==== Dataset records

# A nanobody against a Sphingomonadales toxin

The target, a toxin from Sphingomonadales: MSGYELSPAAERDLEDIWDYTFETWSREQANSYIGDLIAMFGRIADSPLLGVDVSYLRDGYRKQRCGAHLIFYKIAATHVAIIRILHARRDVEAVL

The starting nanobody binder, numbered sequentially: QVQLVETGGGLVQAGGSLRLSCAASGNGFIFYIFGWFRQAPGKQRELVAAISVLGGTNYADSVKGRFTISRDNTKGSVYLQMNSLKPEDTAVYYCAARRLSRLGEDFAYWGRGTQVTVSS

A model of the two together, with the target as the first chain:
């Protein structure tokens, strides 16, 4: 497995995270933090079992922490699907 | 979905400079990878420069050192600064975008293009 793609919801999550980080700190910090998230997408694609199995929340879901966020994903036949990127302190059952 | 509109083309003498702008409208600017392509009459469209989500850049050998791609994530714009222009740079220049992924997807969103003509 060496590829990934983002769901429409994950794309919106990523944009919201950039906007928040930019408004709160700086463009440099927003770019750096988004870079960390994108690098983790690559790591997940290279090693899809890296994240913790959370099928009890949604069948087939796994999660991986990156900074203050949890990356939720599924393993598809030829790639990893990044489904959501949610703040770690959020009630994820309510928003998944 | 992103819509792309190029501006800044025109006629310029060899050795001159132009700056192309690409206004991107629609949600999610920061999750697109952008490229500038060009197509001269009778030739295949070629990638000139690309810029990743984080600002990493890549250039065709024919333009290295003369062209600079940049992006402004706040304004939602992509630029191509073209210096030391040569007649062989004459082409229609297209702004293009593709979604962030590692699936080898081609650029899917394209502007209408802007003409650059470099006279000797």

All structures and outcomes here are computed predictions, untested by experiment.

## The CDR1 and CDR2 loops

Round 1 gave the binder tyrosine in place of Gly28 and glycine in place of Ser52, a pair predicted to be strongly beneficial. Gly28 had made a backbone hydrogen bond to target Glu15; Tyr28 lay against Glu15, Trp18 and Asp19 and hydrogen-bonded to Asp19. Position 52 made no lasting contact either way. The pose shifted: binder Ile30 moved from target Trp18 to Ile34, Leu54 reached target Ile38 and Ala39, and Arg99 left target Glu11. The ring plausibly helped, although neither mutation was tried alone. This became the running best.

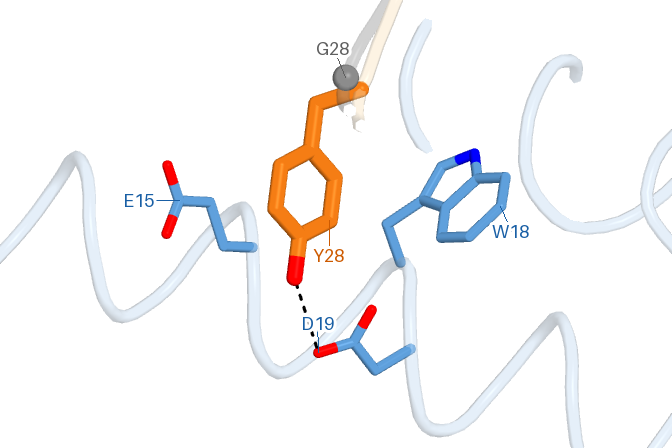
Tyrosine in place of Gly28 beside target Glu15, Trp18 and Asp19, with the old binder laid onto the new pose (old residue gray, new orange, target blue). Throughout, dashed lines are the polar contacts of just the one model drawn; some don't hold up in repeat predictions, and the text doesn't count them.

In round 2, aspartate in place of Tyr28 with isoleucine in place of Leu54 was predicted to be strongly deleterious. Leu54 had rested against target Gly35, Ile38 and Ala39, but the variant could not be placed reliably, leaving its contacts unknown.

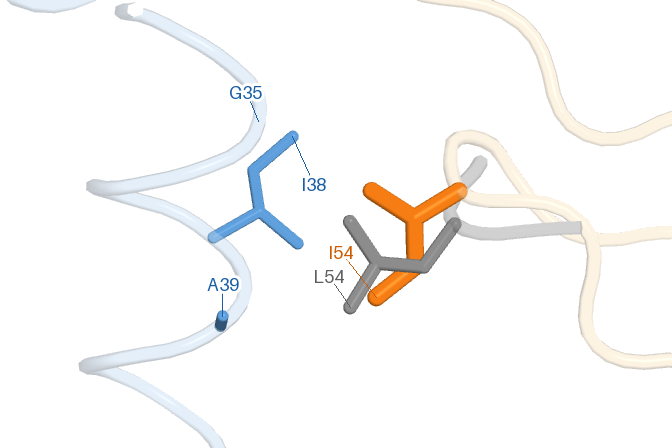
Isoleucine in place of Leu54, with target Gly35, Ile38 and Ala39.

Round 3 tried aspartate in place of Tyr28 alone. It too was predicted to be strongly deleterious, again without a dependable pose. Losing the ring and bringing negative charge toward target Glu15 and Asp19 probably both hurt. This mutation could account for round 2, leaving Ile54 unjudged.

========
==== Dataset records

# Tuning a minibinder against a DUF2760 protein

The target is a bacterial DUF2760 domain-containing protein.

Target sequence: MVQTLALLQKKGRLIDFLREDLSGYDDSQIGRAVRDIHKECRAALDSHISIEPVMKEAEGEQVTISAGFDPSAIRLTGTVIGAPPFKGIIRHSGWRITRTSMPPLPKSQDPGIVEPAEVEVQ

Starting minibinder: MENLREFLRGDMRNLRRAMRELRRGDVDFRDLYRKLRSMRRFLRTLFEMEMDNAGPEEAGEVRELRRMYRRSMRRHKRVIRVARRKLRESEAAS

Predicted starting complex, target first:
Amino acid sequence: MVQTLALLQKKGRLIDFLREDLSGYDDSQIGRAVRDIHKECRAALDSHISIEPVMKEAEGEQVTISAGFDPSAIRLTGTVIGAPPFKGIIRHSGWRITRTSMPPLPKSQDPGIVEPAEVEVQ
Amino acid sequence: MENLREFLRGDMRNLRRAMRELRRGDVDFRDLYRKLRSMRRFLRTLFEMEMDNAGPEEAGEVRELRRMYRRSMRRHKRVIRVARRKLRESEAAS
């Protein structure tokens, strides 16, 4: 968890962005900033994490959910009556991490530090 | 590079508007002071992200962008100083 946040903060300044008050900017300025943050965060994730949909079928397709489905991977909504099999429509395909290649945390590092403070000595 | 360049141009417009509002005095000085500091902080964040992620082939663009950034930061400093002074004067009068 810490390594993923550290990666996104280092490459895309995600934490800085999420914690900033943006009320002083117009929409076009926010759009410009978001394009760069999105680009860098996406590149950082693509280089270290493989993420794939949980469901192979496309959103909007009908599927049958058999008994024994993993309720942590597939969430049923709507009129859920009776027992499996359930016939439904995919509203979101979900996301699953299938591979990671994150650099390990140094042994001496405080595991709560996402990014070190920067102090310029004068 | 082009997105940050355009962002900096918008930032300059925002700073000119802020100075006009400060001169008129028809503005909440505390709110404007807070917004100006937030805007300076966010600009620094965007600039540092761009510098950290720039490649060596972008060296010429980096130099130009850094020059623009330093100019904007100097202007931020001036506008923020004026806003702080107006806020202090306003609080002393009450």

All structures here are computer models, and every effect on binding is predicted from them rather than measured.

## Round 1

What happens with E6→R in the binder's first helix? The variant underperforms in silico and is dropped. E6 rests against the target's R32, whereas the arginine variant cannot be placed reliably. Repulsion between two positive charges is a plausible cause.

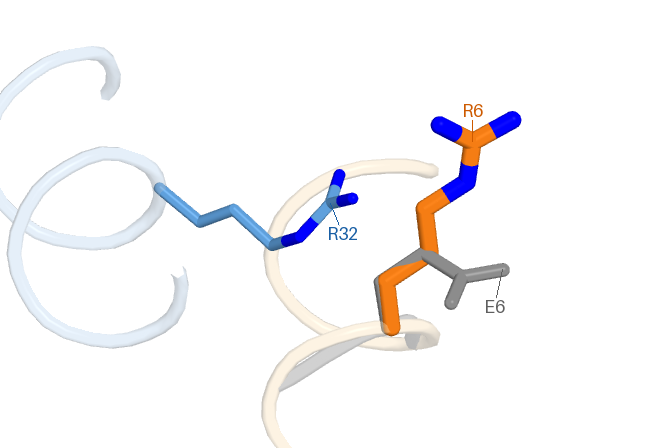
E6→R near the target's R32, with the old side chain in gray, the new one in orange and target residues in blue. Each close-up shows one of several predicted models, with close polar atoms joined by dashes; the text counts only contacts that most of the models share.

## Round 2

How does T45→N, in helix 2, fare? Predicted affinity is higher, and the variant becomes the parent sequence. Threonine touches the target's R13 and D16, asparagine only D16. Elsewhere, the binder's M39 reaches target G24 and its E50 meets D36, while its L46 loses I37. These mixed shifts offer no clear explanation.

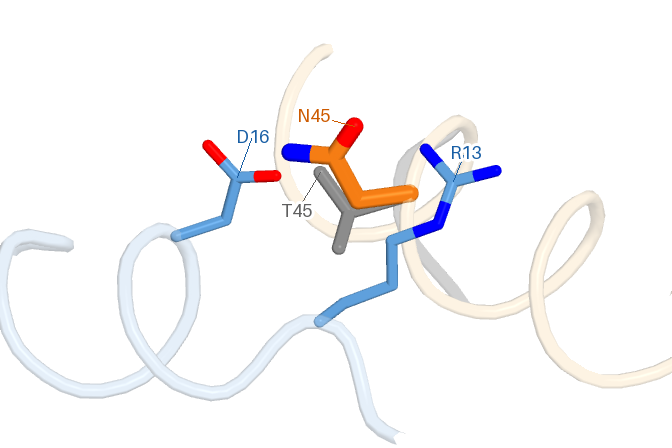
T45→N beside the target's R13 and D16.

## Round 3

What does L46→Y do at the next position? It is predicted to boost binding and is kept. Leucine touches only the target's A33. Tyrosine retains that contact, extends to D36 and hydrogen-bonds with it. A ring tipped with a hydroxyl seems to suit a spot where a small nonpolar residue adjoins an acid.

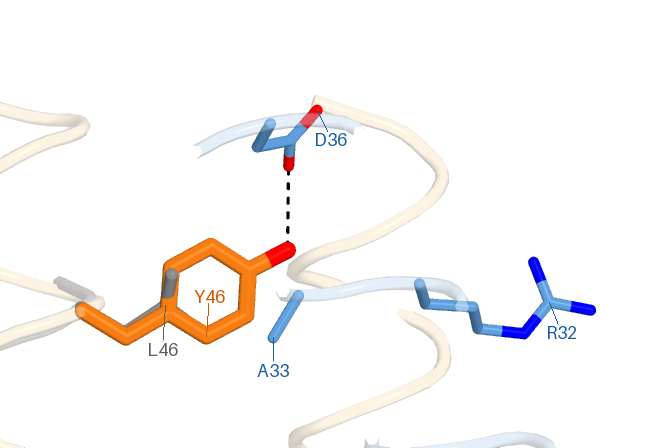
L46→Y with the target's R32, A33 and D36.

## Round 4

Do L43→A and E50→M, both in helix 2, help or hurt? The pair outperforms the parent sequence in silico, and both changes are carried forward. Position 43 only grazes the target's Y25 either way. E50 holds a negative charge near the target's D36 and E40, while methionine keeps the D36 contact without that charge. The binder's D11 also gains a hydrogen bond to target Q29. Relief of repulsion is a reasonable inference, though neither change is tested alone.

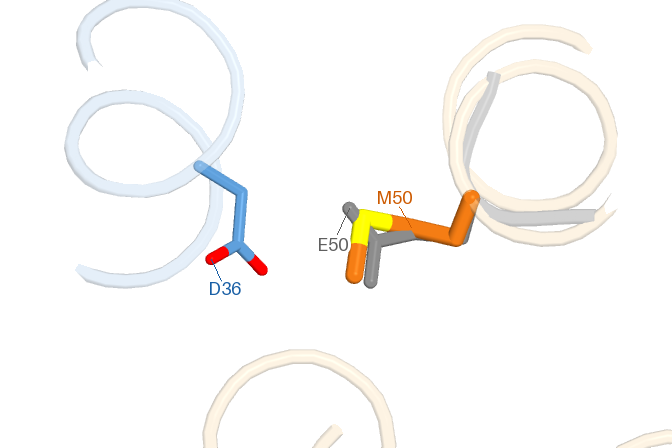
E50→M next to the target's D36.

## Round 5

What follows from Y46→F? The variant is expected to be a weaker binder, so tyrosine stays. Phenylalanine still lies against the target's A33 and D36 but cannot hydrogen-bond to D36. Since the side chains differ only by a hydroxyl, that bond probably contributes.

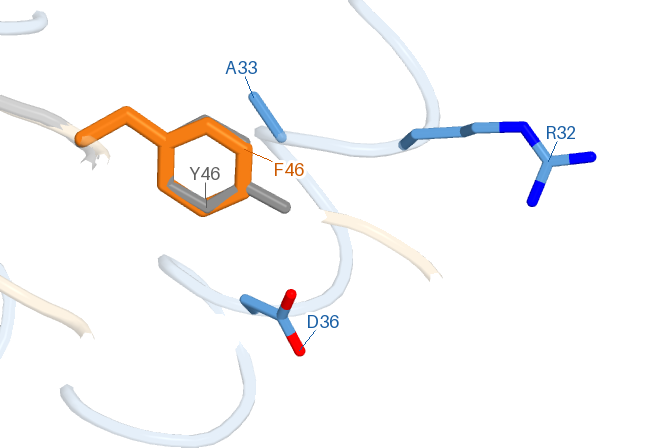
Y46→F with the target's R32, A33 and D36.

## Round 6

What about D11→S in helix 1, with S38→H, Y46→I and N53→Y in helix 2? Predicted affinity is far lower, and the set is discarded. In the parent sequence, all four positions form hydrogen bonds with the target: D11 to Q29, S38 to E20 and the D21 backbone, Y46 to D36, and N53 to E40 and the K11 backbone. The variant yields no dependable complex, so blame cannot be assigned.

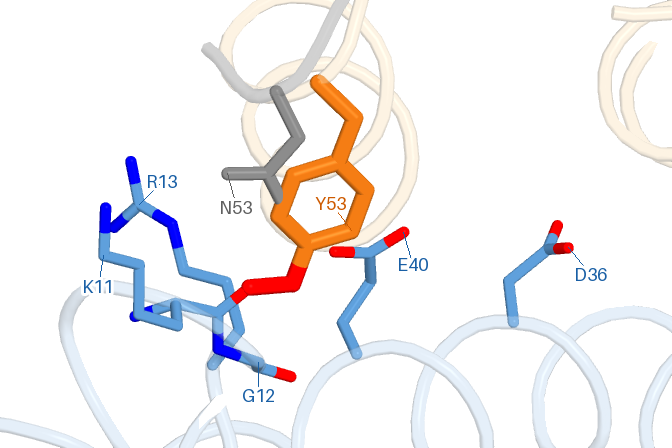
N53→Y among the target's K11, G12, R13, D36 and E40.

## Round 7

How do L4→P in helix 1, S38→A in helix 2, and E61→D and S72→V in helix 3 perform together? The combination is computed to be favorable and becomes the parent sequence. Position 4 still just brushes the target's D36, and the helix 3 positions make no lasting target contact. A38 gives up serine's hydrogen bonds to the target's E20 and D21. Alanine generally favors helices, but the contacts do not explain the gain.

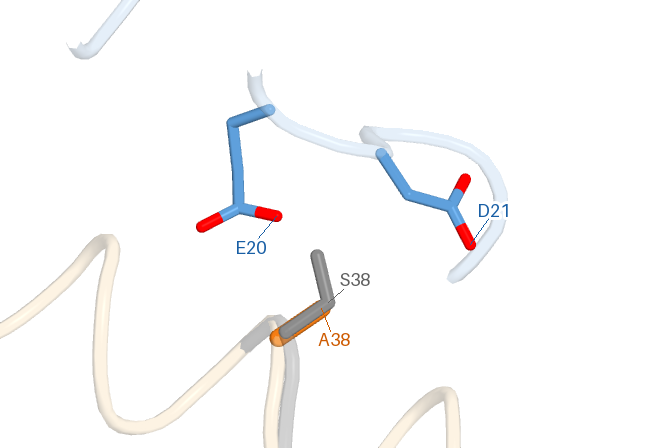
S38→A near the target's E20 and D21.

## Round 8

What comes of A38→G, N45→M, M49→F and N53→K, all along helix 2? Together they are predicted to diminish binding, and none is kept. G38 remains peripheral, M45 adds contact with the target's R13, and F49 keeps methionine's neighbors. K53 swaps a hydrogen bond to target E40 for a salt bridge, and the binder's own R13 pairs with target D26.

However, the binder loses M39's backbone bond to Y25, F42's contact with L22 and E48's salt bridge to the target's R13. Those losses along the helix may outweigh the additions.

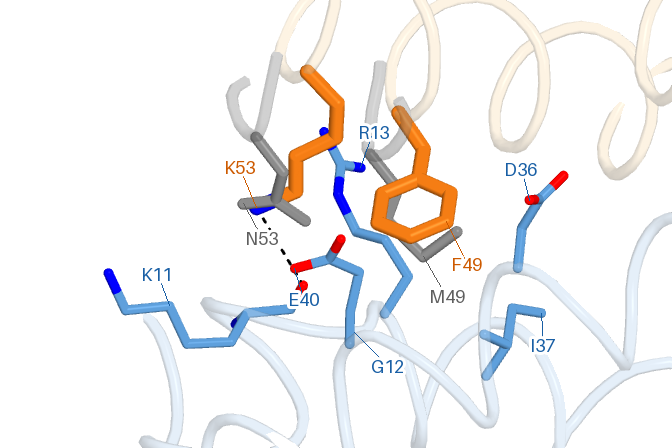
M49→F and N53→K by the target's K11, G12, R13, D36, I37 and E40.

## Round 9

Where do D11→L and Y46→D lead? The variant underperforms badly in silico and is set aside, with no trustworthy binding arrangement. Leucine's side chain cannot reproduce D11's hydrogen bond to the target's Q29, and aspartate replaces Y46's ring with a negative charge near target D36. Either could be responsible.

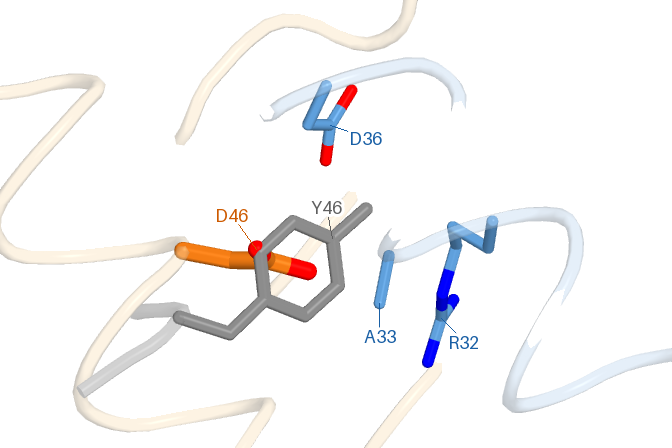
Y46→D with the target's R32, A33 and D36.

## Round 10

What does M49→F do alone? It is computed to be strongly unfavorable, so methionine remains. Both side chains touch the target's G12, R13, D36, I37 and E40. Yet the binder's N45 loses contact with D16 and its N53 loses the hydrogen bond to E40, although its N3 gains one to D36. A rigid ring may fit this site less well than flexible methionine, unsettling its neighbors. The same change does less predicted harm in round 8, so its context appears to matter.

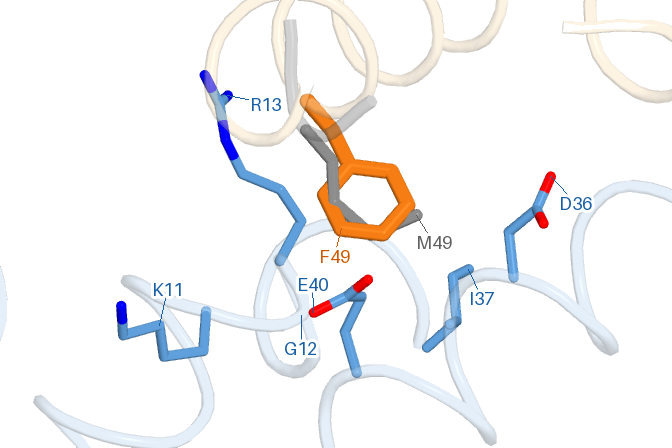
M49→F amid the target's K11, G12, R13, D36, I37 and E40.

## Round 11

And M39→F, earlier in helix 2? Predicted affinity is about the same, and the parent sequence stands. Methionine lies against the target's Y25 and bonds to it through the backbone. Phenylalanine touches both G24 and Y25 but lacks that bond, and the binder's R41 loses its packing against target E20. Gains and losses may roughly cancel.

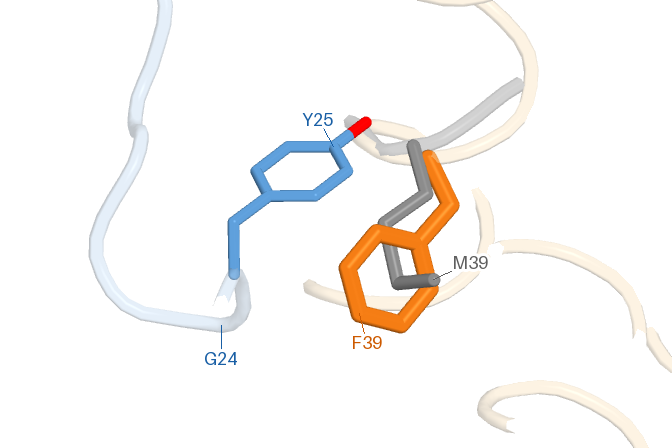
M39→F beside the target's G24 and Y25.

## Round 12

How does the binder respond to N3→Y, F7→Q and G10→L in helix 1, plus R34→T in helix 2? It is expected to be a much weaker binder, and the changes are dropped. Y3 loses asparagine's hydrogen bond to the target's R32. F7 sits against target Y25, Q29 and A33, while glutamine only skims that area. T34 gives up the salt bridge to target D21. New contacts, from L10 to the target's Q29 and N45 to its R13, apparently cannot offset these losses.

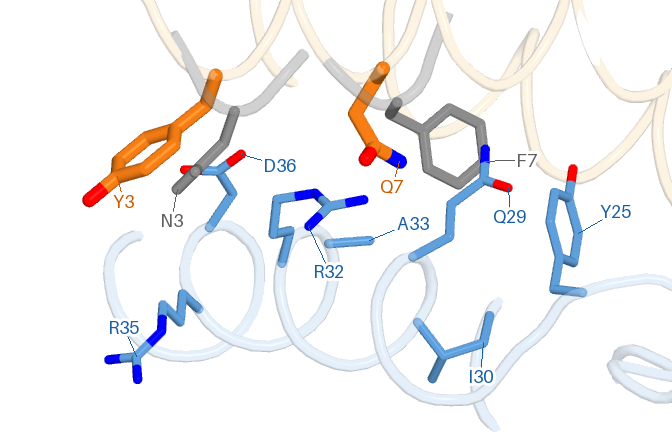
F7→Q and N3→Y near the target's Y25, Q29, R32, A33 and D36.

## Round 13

========
==== Dataset records

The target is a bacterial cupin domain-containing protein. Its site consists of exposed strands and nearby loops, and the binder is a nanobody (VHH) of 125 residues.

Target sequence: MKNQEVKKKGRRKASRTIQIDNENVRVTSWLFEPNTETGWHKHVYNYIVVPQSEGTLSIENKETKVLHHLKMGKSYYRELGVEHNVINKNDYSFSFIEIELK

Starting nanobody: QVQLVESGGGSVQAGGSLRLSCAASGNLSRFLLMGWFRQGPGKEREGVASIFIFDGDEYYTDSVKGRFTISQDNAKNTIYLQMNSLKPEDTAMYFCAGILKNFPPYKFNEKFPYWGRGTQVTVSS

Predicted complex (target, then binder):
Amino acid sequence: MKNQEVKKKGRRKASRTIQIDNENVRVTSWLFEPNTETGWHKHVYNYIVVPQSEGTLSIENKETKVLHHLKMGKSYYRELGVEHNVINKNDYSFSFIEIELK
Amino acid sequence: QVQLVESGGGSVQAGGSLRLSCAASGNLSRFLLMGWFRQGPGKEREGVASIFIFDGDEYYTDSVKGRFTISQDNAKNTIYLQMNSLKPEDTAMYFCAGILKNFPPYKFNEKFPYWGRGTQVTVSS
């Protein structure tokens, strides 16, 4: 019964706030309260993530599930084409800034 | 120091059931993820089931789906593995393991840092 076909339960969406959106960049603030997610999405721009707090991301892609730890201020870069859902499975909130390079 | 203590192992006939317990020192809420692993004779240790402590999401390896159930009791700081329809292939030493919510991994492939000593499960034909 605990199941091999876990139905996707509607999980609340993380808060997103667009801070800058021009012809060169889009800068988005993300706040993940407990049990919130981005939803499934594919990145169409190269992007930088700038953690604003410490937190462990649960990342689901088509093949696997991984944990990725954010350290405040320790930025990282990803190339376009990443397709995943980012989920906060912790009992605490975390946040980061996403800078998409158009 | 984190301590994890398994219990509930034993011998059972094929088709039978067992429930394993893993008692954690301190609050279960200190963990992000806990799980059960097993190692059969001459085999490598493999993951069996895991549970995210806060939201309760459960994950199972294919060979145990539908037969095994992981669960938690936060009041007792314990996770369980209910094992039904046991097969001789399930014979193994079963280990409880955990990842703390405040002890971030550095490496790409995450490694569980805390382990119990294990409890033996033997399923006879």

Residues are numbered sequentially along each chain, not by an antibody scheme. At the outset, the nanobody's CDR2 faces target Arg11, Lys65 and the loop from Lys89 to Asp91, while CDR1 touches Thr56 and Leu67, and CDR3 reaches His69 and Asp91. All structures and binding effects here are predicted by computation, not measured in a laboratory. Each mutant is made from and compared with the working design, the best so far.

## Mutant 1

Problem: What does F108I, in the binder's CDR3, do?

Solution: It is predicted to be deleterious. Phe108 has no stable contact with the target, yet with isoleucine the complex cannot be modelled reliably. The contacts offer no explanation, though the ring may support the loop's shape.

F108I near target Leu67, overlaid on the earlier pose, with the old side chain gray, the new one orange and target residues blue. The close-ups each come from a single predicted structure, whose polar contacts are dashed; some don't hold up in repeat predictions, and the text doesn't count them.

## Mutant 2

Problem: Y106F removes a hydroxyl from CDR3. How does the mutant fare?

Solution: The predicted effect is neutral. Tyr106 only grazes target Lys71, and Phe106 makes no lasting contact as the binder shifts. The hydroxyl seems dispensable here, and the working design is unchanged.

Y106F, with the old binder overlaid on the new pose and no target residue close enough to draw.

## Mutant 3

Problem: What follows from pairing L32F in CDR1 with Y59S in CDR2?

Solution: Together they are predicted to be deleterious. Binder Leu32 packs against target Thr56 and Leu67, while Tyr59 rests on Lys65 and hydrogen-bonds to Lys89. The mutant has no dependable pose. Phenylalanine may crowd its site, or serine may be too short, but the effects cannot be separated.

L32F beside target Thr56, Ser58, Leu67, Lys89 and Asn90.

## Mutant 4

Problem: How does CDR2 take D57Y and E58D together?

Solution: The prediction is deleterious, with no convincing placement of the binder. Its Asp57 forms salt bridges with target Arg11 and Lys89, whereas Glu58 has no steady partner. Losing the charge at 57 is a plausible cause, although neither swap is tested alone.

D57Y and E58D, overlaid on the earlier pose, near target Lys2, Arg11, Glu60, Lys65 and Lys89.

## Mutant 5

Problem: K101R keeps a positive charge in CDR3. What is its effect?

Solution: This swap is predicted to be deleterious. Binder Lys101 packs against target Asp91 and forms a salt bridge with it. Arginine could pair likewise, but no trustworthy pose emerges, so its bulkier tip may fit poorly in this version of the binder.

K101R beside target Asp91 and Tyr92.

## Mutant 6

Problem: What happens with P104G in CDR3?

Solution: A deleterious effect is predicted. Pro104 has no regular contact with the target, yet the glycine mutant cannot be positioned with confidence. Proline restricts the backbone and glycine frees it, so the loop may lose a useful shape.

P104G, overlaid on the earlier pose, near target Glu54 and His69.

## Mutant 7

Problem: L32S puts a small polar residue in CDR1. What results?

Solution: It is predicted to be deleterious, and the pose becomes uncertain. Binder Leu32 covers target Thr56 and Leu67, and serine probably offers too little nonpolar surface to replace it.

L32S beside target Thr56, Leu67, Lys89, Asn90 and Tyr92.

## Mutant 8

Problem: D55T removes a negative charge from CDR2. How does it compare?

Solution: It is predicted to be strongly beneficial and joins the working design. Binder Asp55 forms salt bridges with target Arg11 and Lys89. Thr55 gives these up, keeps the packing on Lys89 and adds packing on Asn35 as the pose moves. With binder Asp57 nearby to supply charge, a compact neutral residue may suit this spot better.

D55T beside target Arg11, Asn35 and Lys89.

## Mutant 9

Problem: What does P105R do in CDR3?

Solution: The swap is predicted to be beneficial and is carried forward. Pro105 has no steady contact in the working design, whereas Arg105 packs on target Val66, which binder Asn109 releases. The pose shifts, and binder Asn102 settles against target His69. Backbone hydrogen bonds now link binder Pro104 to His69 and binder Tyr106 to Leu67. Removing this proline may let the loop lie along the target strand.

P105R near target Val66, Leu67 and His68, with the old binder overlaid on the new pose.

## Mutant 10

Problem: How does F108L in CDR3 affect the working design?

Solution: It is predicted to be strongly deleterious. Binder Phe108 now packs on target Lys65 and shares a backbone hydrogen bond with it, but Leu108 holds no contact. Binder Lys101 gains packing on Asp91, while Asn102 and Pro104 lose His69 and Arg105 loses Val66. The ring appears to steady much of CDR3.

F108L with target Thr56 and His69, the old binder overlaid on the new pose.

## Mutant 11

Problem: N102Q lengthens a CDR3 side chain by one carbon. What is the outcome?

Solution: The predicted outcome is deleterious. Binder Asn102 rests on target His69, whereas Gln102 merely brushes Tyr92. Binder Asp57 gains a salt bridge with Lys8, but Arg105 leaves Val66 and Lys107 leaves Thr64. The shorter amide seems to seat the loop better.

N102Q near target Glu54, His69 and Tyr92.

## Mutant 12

========

**Instructions to follow:**
How many lines in the records above hold the string "MKNQEVKKKGRRKASRTIQIDNENVRVTSWLFEPNTETGWHKHVYNYIVVPQSEGTLSIENKETKVLHHLKMGKSYYRELGVEHNVINKNDYSFSFIEIELK"? Only the number is wanted.

**Written solution:**
2